=== Section Start ===

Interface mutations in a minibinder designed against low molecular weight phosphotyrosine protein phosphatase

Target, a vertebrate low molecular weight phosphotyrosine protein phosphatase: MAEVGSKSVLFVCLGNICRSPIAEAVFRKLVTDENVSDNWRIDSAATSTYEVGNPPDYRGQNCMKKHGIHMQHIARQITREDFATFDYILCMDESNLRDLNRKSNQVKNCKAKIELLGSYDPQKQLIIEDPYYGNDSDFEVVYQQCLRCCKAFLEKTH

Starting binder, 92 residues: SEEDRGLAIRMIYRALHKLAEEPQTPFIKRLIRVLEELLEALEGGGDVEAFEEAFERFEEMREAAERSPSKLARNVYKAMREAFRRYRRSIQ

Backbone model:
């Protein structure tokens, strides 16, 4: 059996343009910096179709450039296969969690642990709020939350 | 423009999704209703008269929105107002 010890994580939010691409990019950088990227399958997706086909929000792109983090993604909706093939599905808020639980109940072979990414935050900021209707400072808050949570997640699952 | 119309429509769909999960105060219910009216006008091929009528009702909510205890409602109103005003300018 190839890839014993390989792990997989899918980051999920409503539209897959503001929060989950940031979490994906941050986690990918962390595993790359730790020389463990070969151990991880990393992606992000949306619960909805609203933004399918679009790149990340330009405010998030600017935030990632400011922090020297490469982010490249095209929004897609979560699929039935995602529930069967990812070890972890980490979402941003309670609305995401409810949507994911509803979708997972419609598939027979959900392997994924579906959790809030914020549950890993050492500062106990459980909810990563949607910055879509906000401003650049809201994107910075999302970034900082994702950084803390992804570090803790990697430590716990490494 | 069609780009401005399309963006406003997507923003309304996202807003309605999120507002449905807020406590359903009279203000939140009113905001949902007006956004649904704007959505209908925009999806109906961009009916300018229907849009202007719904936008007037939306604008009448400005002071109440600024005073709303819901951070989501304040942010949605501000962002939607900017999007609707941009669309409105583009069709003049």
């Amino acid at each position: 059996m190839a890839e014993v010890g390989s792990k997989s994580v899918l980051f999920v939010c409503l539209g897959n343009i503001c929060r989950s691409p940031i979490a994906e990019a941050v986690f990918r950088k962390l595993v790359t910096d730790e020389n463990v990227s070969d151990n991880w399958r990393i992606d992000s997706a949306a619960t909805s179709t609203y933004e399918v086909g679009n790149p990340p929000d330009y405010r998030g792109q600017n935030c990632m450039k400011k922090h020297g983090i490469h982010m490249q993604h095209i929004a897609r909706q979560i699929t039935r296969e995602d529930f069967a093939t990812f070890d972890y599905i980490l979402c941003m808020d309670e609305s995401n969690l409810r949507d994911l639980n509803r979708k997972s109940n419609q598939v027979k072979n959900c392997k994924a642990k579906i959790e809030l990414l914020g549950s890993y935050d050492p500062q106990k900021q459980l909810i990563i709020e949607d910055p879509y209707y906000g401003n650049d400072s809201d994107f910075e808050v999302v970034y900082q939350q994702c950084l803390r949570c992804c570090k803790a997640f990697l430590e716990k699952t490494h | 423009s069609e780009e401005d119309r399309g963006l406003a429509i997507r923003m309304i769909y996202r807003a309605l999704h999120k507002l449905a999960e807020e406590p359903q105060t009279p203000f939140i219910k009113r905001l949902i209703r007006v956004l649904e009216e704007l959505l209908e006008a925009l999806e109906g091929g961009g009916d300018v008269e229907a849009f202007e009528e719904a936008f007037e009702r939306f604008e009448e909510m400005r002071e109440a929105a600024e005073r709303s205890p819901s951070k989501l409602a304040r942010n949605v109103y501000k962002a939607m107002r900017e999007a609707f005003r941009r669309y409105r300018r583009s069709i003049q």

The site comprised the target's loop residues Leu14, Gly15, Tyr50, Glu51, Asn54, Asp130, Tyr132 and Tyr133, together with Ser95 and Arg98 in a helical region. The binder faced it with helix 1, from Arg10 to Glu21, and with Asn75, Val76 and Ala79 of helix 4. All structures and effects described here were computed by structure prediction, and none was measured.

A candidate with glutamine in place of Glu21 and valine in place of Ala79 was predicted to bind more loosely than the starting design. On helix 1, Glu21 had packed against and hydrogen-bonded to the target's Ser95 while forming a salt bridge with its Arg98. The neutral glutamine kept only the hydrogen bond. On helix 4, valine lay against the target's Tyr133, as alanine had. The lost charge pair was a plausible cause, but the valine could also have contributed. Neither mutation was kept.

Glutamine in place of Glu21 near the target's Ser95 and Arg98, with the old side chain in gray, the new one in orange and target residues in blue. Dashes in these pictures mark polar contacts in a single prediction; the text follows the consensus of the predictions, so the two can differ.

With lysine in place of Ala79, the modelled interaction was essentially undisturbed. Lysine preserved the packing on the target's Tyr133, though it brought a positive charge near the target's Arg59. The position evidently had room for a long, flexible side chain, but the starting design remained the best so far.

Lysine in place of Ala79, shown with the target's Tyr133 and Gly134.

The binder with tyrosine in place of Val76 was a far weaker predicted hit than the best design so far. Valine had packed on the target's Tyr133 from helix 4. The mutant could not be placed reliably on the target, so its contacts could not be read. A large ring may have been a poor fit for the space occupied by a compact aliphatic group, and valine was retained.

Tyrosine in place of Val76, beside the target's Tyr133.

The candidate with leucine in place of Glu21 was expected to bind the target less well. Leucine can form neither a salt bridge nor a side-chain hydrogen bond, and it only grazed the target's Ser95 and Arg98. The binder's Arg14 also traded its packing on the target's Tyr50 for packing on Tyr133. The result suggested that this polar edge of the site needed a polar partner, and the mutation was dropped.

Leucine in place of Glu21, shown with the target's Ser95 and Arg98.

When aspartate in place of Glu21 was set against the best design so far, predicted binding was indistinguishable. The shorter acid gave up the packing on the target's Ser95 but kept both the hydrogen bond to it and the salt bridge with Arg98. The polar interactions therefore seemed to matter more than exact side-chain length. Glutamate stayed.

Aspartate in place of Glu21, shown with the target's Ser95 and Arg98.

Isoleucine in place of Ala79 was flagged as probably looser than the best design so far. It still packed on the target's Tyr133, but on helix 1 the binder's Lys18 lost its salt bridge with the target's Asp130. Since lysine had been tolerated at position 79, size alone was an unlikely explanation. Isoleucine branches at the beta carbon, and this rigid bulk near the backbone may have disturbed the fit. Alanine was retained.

=== Section End ===

Your goal
A single figure is the whole answer: the number of lines in the material above that contain "shown".

Answer for the task
3